We kissed, remembering the old feeling-the kisses of an earlier, happier time in our lives. It was so easy to slide back into that comfortable world with Joe. I knew that no man's lips could move me the way his did. I clung to him desperately, shamelessly.
"Darling," he husked. "God, you don't know how many times I've dreamed about holding you like this."
"Me, too," I insisted.
His body, pressing against mine, made my blood surge madly through my veins. I didn't feel that I was a girl any longer, but a mature woman. This was what I had wanted, and I wasn't to be denied it another second. I remembered with a kind of frantic pain the many times I had longed for Joe to hold me, to kiss me like this-and had had to be contented with a good-night peck and a whisper of romantic love.
All that had changed now.
We were more grown up, and we were most honest with each other. There was no pretense, no disguising of the physical need that had driven me out of my comfortable world as the daughter of Philip Gray and into the shadows of a prison. If that didn't convince Joe that I loved and needed him, then nothing would.
And the pressure of Joe's fingers against my shoulder blades, the fumbling scratch at the hooks of my bra, told me that he, too, was no longer acting out a role. He needed me, and he had always needed me. If only he had brought that need out into the open from the very beginning, then we wouldn'tbe standing here, defiling the small room of this chapel with a love that was both holy and profane.
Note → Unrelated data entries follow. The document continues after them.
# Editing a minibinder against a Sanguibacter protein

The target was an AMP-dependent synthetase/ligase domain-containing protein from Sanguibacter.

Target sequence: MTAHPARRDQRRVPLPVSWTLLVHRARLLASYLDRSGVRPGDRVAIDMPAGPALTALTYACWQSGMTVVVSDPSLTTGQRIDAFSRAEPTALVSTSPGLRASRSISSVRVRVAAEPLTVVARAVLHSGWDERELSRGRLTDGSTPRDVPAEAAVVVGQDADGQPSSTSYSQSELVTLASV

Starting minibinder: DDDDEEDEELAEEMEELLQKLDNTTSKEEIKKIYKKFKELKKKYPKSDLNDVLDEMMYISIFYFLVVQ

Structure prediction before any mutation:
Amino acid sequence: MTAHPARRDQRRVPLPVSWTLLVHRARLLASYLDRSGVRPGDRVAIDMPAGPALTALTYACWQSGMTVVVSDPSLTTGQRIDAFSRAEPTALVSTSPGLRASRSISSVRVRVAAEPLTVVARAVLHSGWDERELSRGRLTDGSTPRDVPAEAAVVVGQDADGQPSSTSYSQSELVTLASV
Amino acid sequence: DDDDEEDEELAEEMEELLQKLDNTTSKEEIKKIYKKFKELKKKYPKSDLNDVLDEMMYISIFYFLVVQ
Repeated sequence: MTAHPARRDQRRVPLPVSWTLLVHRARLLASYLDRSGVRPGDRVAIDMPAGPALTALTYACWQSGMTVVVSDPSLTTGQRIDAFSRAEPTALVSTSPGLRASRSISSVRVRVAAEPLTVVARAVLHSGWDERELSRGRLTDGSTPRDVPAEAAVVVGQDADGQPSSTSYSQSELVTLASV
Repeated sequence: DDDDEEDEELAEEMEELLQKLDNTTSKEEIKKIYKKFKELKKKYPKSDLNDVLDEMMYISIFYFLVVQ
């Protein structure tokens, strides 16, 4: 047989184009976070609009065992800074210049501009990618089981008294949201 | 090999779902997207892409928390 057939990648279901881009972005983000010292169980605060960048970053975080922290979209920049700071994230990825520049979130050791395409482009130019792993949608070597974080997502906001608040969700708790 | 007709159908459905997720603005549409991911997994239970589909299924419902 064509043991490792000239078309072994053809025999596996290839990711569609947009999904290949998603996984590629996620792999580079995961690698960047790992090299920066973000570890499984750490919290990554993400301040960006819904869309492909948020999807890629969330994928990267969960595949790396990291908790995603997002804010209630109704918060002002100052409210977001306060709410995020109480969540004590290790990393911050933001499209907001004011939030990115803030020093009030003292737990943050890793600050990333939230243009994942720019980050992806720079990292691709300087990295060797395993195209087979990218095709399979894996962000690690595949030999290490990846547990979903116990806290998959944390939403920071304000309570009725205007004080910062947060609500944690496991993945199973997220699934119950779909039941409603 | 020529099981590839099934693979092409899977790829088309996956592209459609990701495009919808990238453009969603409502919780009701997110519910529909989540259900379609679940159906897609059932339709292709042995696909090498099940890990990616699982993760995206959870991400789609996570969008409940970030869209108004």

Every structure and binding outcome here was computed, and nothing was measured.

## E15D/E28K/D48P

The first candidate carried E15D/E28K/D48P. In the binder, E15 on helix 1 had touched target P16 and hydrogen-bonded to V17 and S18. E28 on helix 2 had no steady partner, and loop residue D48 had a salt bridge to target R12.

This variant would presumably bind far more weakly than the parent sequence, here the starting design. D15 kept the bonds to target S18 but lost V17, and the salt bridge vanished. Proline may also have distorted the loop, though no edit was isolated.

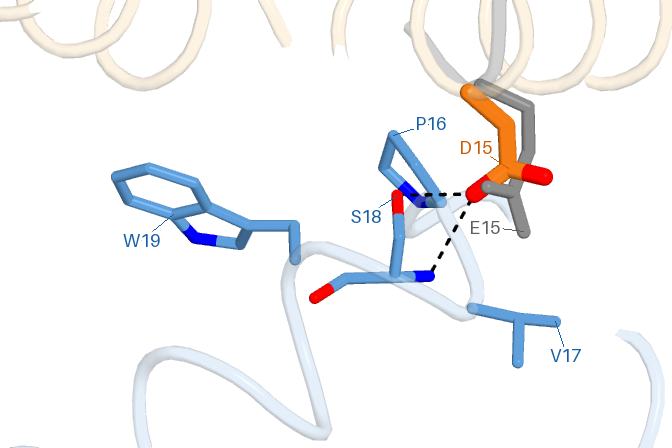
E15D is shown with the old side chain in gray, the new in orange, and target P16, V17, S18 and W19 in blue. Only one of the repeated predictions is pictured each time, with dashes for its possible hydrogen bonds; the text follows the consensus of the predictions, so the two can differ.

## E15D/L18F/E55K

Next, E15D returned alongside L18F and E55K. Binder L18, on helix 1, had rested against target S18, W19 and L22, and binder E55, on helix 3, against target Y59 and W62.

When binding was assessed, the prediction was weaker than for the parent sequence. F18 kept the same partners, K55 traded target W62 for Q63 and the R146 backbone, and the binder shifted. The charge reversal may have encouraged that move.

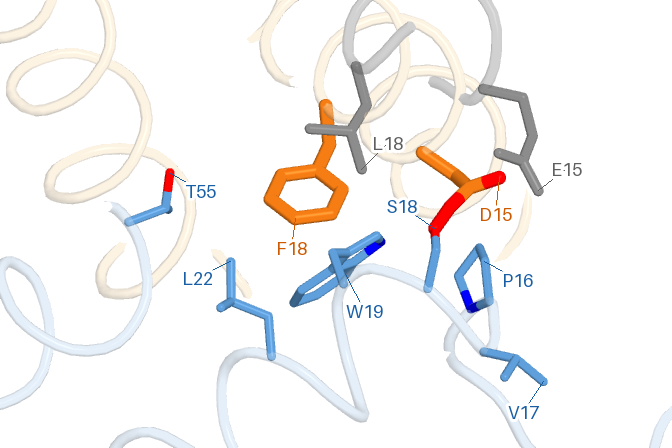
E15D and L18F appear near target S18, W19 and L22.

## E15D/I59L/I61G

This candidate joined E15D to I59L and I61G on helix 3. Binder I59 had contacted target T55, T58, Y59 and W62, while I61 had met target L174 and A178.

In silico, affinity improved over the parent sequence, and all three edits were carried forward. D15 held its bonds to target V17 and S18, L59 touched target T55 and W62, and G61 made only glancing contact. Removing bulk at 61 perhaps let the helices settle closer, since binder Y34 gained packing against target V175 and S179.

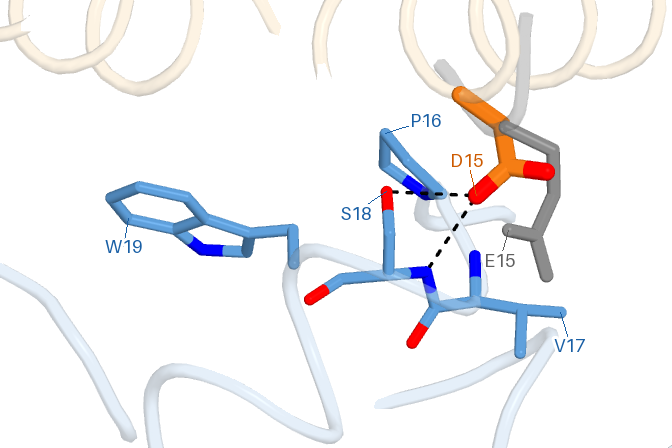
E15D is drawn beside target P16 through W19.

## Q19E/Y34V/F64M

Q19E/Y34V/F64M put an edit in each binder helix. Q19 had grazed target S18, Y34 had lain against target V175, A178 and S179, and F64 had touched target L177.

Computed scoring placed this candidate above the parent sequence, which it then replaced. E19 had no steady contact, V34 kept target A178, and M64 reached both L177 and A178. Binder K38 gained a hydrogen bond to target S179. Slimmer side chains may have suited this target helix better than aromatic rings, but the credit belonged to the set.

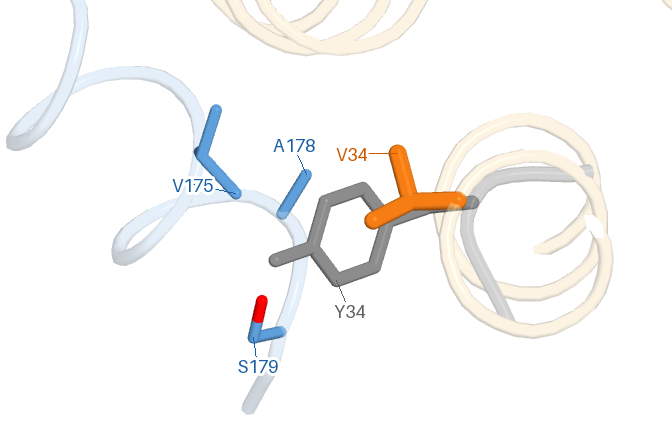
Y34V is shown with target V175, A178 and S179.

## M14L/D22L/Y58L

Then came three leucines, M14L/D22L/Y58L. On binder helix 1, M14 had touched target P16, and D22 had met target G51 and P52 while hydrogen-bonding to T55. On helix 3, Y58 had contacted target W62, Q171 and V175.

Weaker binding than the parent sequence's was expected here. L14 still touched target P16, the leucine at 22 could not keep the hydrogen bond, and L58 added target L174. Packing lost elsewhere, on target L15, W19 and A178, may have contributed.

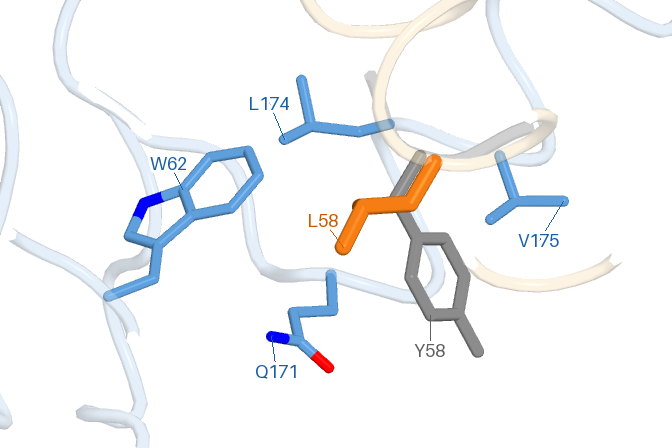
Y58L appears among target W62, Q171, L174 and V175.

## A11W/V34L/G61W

But I didn't care now how holy the place was. There was no purity that went beyond the depth of my feeling for Joe; and if that was sacrilege, then God in His heaven would have to make the most of it!
I loved Joe, and if he wanted my body, then I was bound to give myself to him. I was determined that Stella Baker would never have cause again to trap him into the cobwebbed passion of her sinful lust.
I reached up and opened my blouse and drew his hands around. I pushed the tips of his fingers gently inside my blouse. I drew my warm mouth close up to his.
"Take me, darling," I breathed. "Right here ... right now!"